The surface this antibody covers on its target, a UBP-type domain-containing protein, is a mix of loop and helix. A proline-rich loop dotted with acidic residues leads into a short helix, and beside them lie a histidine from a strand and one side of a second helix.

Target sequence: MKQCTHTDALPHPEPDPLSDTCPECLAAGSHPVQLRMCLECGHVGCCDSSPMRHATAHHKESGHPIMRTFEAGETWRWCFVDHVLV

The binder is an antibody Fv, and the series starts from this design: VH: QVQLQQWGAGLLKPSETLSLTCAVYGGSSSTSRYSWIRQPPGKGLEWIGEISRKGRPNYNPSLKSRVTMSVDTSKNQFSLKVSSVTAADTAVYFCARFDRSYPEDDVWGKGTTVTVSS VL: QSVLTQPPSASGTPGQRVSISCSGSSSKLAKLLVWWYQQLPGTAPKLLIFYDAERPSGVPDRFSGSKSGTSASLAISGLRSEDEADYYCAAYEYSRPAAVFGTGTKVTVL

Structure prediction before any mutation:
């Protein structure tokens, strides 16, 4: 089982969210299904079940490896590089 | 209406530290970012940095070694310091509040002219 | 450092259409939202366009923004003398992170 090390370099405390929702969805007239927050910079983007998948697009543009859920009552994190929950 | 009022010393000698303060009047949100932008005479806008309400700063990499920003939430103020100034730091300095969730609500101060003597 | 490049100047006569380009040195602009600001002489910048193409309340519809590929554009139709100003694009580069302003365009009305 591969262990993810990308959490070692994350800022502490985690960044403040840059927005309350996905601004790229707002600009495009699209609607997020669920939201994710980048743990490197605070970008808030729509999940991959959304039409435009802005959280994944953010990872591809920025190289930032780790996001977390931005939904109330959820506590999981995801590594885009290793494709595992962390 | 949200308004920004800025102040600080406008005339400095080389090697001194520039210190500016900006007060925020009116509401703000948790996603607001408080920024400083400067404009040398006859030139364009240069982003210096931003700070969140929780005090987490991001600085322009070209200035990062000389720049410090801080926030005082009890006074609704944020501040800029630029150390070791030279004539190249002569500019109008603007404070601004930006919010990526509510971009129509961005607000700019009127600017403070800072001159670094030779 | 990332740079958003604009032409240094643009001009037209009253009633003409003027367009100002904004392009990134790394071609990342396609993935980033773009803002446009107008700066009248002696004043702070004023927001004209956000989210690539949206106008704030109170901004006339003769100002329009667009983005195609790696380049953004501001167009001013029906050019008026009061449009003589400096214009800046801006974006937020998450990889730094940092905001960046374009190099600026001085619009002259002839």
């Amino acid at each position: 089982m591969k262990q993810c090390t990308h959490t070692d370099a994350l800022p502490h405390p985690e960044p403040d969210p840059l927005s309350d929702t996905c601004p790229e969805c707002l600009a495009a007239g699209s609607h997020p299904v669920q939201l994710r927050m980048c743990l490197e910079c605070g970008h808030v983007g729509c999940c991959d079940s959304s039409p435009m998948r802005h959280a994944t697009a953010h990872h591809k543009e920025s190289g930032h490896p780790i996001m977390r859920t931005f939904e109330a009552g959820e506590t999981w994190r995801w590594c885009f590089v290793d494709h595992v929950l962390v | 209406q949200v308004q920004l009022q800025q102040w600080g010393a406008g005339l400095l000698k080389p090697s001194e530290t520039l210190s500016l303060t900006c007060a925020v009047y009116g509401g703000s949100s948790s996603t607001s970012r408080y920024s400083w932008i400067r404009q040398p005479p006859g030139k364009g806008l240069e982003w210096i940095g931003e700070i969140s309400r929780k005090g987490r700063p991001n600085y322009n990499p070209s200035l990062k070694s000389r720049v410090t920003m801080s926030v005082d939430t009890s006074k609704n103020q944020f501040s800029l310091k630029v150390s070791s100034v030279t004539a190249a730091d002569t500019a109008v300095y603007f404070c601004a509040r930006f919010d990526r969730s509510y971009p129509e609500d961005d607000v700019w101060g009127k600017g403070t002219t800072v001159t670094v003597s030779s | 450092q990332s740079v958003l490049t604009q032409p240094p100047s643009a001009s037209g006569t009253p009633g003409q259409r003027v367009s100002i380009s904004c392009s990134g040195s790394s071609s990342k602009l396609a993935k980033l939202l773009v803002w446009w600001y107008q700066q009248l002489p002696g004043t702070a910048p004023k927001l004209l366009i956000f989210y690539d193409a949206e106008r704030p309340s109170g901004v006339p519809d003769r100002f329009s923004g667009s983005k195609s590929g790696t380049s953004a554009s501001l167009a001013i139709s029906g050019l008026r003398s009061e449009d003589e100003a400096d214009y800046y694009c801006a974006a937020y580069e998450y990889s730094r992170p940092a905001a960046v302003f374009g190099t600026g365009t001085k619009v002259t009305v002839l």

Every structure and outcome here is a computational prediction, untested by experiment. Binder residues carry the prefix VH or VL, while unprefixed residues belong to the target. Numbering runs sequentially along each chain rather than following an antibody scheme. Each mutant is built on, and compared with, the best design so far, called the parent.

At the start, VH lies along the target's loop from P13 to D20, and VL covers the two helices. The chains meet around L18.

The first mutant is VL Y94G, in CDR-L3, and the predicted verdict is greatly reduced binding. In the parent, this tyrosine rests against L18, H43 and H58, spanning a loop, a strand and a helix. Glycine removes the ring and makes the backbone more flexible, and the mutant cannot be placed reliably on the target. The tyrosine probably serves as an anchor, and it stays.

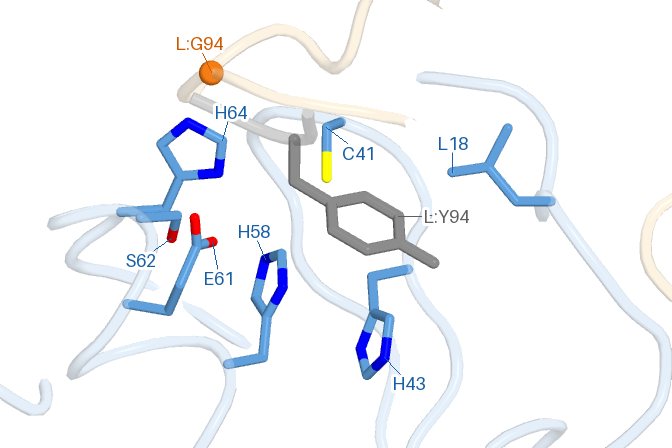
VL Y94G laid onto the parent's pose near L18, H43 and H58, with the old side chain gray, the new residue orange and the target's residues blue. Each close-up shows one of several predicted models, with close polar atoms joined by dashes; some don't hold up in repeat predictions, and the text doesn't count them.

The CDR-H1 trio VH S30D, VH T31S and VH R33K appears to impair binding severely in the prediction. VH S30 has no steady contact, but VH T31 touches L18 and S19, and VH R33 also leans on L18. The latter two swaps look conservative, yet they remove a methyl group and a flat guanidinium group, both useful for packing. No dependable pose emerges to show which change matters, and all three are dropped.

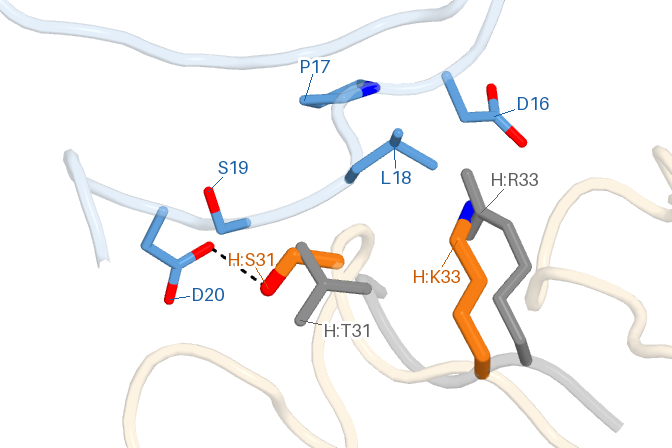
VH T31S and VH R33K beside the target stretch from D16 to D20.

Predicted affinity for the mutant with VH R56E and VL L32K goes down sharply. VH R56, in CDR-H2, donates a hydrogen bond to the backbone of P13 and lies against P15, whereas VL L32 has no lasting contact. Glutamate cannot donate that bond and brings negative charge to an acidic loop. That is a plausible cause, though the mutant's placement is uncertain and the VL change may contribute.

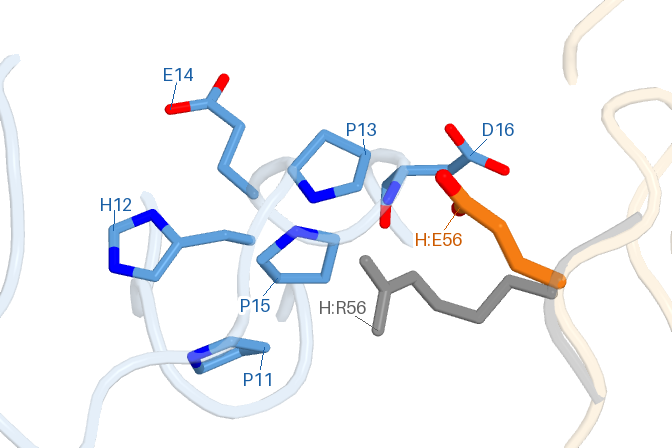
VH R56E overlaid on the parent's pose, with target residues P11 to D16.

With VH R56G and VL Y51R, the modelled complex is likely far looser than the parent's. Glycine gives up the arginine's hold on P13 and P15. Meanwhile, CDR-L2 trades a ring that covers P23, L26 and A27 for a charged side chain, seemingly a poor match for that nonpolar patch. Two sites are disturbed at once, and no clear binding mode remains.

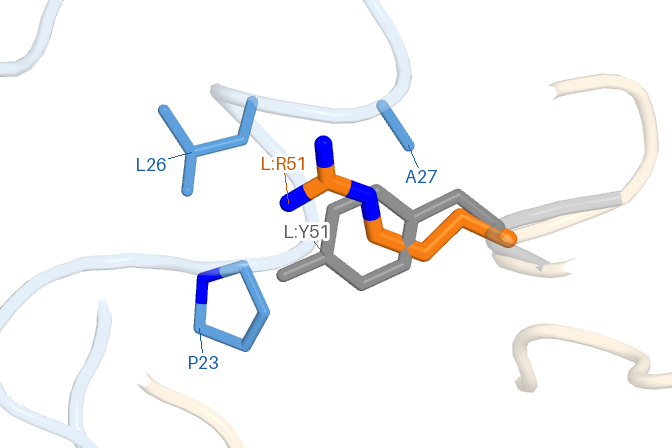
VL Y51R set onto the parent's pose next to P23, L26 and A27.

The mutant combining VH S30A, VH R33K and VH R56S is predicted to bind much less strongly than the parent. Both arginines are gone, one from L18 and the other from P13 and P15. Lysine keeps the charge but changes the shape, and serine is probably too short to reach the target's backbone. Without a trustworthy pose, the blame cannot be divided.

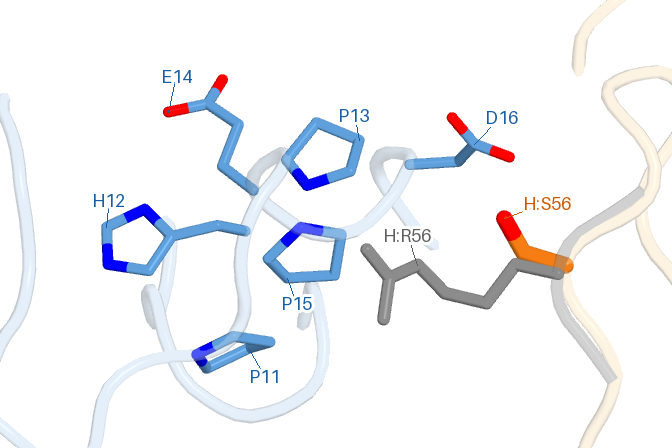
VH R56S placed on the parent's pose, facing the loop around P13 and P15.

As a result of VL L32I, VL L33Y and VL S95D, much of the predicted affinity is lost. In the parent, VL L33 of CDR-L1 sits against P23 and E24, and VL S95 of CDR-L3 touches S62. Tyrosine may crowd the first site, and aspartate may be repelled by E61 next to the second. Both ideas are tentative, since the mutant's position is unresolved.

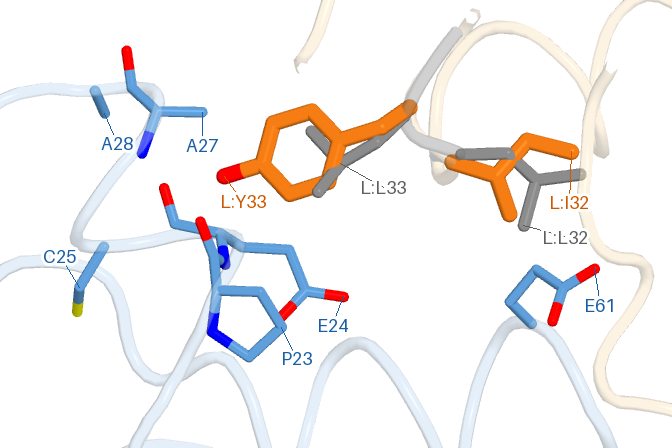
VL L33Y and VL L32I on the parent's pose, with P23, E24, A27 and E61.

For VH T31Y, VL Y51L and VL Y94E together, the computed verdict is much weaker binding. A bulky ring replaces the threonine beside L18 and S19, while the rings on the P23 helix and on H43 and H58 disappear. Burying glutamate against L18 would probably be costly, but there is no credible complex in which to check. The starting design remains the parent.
* * * * * * * * *
— Work item —
Out of the preceding entries, pull each line that contains the word "remains".

— Worked solution —
With VH R56G and VL Y51R, the modelled complex is likely far looser than the parent's. Glycine gives up the arginine's hold on P13 and P15. Meanwhile, CDR-L2 trades a ring that covers P23, L26 and A27 for a charged side chain, seemingly a poor match for that nonpolar patch. Two sites are disturbed at once, and no clear binding mode remains.
For VH T31Y, VL Y51L and VL Y94E together, the computed verdict is much weaker binding. A bulky ring replaces the threonine beside L18 and S19, while the rings on the P23 helix and on H43 and H58 disappear. Burying glutamate against L18 would probably be costly, but there is no credible complex in which to check. The starting design remains the parent.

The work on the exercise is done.